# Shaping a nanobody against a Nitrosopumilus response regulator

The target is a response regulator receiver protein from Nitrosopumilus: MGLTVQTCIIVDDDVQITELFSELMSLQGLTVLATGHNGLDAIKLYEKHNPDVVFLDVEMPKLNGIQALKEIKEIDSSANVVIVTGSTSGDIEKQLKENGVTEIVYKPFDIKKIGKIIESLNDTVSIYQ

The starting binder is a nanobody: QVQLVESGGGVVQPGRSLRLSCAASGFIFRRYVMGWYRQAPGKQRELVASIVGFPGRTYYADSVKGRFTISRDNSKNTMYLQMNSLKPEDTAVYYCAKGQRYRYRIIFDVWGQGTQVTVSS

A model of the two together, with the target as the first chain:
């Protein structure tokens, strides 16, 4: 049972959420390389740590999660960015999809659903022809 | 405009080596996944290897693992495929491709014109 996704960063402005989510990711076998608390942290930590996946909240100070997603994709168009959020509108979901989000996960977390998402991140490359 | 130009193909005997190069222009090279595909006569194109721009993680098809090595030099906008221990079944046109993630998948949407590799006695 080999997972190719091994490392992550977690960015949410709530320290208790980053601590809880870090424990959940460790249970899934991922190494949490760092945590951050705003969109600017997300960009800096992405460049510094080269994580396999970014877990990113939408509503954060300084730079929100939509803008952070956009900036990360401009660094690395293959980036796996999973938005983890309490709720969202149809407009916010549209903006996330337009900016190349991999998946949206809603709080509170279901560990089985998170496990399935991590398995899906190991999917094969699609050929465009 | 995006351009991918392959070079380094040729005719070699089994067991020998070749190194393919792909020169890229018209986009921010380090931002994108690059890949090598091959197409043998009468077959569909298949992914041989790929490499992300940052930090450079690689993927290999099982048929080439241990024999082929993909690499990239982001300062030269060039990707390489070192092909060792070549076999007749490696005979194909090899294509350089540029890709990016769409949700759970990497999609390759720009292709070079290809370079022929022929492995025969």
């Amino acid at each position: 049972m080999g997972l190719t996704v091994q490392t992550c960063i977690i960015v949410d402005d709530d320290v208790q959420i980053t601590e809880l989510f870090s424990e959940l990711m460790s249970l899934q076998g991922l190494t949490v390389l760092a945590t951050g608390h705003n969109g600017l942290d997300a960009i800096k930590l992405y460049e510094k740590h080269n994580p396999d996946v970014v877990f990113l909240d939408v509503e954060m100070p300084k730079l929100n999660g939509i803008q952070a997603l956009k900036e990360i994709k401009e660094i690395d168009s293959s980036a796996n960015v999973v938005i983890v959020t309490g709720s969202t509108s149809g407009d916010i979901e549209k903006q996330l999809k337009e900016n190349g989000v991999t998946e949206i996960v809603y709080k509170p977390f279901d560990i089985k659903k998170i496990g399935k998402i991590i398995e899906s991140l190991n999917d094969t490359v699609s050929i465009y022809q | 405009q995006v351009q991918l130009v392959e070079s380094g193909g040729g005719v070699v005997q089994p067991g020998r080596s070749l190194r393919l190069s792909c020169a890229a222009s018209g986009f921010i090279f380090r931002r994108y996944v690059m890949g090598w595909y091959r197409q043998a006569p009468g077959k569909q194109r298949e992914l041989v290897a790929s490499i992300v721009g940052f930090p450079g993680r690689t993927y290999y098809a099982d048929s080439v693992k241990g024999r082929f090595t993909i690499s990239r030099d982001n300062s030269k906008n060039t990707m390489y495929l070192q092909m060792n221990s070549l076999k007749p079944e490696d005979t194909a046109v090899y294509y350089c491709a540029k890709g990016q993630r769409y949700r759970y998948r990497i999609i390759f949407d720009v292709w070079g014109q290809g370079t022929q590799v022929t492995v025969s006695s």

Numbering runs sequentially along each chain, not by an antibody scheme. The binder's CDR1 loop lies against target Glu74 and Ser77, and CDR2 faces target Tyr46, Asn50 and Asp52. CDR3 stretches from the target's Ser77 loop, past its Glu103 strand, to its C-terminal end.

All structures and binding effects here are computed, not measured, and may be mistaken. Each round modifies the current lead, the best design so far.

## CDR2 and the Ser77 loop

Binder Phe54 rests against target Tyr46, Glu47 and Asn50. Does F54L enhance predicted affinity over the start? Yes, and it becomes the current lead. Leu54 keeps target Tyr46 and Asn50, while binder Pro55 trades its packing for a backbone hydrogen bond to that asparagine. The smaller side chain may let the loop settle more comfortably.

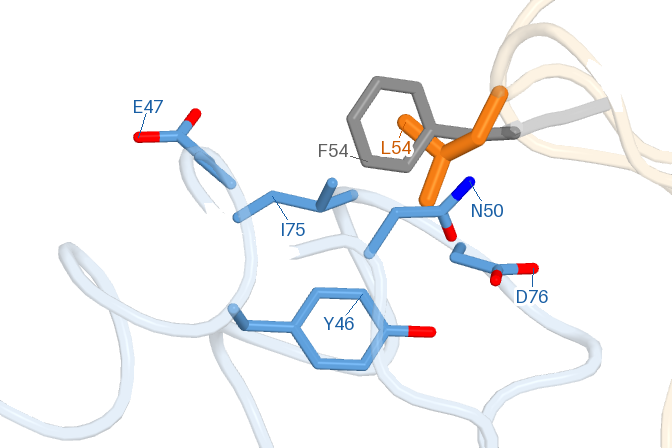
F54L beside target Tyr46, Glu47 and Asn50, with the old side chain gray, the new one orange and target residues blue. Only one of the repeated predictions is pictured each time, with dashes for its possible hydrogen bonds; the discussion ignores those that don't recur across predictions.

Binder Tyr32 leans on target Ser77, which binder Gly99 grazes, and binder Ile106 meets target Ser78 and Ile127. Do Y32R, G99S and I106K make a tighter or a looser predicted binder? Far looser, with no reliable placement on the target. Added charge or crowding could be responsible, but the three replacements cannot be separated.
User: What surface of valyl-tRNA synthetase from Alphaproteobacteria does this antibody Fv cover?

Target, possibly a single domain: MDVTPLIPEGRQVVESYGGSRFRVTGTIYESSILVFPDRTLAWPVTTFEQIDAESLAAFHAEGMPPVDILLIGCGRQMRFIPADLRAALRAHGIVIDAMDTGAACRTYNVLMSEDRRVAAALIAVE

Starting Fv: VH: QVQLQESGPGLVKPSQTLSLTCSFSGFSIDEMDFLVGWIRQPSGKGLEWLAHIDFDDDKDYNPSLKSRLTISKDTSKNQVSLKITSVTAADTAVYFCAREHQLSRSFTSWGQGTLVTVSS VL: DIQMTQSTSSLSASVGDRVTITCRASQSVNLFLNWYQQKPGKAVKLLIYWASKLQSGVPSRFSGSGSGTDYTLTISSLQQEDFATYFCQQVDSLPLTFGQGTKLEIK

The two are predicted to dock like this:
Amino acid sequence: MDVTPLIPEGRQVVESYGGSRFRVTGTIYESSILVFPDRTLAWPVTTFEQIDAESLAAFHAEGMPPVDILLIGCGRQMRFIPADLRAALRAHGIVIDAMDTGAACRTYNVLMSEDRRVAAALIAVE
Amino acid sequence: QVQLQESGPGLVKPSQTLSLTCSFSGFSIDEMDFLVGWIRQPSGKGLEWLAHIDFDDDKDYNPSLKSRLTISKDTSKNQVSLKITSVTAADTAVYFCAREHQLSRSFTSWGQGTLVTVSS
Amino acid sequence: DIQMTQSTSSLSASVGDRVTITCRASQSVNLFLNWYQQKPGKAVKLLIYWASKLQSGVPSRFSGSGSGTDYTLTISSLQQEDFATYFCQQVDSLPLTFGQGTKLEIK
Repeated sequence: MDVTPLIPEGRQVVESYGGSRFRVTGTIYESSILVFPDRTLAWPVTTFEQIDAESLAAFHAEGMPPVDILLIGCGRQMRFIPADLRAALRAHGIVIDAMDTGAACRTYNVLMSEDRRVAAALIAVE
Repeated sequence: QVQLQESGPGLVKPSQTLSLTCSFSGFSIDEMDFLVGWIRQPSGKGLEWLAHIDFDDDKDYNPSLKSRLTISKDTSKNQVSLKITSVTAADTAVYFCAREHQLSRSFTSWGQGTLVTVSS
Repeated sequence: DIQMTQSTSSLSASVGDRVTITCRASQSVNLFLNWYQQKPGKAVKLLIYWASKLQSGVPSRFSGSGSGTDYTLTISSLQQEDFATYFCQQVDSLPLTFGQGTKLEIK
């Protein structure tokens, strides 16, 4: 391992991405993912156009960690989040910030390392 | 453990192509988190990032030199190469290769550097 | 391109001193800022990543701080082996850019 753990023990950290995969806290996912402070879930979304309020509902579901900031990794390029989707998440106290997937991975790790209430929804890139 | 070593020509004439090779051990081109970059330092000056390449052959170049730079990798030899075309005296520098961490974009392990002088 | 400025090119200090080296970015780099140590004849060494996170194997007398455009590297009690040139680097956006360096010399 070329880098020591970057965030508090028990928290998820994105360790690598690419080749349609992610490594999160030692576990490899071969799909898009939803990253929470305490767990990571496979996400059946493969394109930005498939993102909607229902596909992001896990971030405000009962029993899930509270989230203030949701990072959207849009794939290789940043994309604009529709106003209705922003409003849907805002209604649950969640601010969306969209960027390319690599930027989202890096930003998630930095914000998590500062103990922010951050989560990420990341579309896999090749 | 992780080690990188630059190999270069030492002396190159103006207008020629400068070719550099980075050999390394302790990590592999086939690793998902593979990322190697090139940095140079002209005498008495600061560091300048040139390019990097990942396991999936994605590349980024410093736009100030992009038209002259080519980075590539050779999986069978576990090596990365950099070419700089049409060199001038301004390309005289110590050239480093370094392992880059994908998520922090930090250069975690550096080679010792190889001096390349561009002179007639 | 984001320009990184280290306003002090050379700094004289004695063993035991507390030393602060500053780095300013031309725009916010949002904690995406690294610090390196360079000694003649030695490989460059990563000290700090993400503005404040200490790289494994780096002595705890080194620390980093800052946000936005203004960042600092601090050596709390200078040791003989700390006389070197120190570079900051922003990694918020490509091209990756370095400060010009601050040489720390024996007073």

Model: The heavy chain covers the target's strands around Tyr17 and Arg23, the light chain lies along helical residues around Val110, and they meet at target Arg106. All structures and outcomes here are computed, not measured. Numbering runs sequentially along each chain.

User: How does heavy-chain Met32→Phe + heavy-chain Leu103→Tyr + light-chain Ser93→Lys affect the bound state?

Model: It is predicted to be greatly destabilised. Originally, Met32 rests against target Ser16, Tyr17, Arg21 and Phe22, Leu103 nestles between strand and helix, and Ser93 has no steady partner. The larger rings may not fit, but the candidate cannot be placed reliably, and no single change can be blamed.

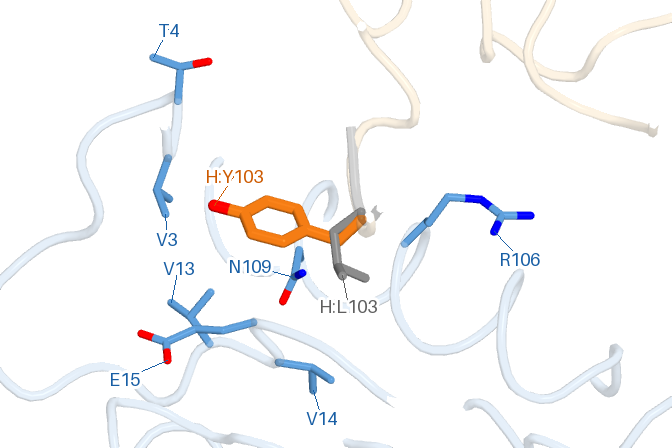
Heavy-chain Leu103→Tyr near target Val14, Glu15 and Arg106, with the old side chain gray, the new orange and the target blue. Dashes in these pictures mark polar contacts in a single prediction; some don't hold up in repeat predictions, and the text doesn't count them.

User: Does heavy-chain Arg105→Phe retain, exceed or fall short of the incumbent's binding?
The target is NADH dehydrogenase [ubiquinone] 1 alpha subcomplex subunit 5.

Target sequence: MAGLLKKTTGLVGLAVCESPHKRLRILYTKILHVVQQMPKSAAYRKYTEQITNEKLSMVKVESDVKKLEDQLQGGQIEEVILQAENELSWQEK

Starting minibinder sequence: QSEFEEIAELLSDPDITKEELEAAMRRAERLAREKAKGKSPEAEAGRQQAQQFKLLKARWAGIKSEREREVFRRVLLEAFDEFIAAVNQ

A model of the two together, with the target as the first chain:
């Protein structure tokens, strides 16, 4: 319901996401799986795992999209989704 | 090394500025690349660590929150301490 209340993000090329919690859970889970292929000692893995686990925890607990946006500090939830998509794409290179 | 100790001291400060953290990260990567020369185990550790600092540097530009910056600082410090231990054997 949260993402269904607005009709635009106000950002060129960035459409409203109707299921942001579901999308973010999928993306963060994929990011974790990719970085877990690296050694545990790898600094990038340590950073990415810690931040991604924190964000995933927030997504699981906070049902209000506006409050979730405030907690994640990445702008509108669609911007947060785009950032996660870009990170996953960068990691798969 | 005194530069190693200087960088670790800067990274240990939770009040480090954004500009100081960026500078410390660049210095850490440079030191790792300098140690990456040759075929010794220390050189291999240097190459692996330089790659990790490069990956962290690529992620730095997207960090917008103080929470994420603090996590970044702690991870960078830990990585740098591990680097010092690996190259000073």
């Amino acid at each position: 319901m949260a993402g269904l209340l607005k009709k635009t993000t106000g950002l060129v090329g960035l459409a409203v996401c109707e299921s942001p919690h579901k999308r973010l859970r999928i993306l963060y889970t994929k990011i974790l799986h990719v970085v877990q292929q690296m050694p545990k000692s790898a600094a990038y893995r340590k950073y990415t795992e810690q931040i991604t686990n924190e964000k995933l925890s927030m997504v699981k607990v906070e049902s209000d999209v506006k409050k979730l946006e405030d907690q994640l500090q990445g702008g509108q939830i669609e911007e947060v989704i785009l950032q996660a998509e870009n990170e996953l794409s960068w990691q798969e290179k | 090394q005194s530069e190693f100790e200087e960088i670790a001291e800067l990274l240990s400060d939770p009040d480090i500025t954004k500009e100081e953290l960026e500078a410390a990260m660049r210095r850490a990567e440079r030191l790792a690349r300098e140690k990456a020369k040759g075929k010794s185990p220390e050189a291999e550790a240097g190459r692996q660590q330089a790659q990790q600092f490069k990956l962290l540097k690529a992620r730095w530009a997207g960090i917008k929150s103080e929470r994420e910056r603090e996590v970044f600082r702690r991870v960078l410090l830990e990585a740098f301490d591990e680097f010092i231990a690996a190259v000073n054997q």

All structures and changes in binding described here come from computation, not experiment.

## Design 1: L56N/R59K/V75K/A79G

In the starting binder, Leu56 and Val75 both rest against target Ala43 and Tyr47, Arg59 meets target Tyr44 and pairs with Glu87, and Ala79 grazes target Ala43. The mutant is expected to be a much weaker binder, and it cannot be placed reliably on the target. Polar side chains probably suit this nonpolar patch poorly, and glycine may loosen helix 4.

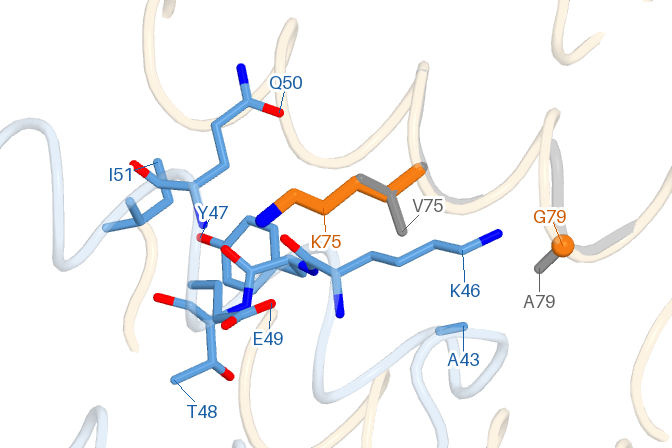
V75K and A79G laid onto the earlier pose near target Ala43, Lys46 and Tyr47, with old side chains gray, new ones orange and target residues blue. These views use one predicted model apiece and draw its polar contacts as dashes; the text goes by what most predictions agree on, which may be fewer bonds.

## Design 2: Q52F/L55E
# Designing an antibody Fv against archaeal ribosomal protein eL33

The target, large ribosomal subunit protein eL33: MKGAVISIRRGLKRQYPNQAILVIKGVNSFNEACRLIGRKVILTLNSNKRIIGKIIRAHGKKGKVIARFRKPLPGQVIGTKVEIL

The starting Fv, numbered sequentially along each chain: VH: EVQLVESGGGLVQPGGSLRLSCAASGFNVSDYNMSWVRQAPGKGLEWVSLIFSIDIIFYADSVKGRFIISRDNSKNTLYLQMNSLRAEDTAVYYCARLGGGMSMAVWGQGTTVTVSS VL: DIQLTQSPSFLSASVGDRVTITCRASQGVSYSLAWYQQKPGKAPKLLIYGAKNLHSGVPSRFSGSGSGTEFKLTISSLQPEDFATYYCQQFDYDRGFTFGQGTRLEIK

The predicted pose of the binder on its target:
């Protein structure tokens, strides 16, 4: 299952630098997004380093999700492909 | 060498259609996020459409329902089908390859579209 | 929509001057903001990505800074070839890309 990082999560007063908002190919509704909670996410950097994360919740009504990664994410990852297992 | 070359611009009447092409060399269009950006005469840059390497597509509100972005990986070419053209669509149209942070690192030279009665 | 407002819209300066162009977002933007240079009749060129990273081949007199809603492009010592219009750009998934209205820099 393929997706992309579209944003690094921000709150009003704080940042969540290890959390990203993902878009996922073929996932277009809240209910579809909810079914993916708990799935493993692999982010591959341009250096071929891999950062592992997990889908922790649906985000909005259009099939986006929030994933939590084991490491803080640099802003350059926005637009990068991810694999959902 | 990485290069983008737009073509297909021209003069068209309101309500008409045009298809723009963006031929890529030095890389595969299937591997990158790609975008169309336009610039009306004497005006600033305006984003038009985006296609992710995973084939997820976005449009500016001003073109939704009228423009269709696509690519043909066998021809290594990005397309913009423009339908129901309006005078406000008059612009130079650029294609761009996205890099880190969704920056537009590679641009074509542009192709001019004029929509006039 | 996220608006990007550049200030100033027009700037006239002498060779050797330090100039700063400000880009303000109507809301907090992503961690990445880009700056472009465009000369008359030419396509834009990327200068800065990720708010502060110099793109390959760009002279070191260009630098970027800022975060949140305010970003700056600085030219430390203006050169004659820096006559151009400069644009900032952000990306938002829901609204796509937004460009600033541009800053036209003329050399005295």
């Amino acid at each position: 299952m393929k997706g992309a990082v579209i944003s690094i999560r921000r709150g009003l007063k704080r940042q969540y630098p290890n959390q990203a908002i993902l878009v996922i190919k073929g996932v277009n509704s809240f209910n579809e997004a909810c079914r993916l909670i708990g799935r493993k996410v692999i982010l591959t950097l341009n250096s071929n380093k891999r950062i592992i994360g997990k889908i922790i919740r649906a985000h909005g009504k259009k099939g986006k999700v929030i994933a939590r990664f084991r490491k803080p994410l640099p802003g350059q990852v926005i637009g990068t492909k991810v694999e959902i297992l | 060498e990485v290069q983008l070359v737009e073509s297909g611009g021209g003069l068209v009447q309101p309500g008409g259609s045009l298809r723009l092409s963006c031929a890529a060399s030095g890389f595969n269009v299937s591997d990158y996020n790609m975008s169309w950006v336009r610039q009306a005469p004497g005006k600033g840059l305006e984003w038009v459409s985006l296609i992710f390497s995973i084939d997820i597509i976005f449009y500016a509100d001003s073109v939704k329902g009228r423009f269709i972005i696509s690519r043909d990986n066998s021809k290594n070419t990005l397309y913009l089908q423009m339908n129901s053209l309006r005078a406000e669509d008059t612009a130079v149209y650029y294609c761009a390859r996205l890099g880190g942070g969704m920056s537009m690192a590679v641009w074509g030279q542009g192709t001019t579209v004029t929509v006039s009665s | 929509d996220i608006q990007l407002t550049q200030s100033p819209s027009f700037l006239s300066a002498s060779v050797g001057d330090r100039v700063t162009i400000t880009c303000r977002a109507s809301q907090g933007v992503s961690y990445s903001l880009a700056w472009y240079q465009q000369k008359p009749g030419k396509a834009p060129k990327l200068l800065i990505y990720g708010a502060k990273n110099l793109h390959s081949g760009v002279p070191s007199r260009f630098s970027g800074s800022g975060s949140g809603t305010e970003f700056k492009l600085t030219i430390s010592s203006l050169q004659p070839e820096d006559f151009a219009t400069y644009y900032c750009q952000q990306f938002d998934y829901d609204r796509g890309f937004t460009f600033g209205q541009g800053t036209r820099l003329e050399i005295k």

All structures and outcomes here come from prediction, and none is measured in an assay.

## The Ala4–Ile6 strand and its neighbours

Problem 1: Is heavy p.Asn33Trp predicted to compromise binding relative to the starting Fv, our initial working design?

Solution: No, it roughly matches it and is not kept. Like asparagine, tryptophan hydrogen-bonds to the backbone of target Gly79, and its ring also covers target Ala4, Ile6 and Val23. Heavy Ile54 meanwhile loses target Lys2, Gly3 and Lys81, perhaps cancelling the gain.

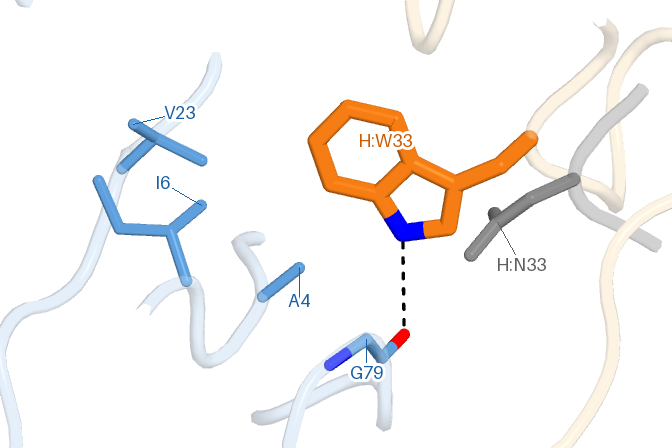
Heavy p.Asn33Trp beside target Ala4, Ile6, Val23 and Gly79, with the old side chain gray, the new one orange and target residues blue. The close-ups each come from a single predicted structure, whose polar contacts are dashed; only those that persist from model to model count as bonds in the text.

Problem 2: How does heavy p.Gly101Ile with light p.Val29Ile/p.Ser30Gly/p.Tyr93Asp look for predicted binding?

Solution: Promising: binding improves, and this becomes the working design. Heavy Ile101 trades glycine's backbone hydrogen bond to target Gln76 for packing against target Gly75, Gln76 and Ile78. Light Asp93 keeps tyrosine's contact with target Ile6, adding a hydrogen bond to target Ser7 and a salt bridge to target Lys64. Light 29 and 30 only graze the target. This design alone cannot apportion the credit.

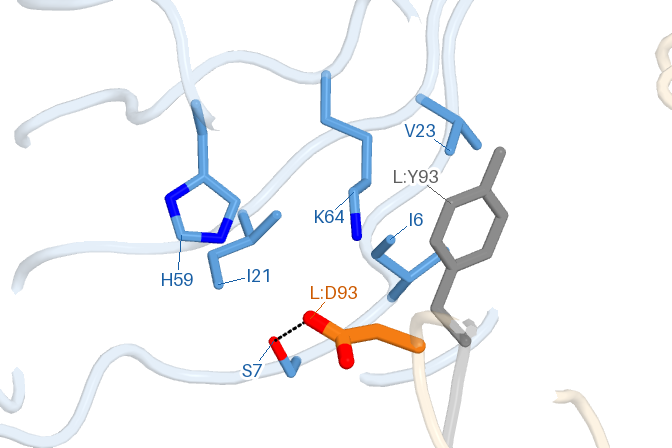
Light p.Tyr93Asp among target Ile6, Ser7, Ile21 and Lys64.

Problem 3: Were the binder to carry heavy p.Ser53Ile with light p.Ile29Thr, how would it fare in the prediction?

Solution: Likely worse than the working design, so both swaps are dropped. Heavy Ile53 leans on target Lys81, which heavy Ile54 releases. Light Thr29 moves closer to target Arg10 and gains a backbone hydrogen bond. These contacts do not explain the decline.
--
**Work instruction:** From the records above, transcribe exactly the lines starting at the one containing "Heavy p.Asn33Trp beside" and ending at the one containing "Problem 3: Were". Skip the pictures.

**The answer:**
Heavy p.Asn33Trp beside target Ala4, Ile6, Val23 and Gly79, with the old side chain gray, the new one orange and target residues blue. The close-ups each come from a single predicted structure, whose polar contacts are dashed; only those that persist from model to model count as bonds in the text.

Problem 2: How does heavy p.Gly101Ile with light p.Val29Ile/p.Ser30Gly/p.Tyr93Asp look for predicted binding?

Solution: Promising: binding improves, and this becomes the working design. Heavy Ile101 trades glycine's backbone hydrogen bond to target Gln76 for packing against target Gly75, Gln76 and Ile78. Light Asp93 keeps tyrosine's contact with target Ile6, adding a hydrogen bond to target Ser7 and a salt bridge to target Lys64. Light 29 and 30 only graze the target. This design alone cannot apportion the credit.

Light p.Tyr93Asp among target Ile6, Ser7, Ile21 and Lys64.

Problem 3: Were the binder to carry heavy p.Ser53Ile with light p.Ile29Thr, how would it fare in the prediction?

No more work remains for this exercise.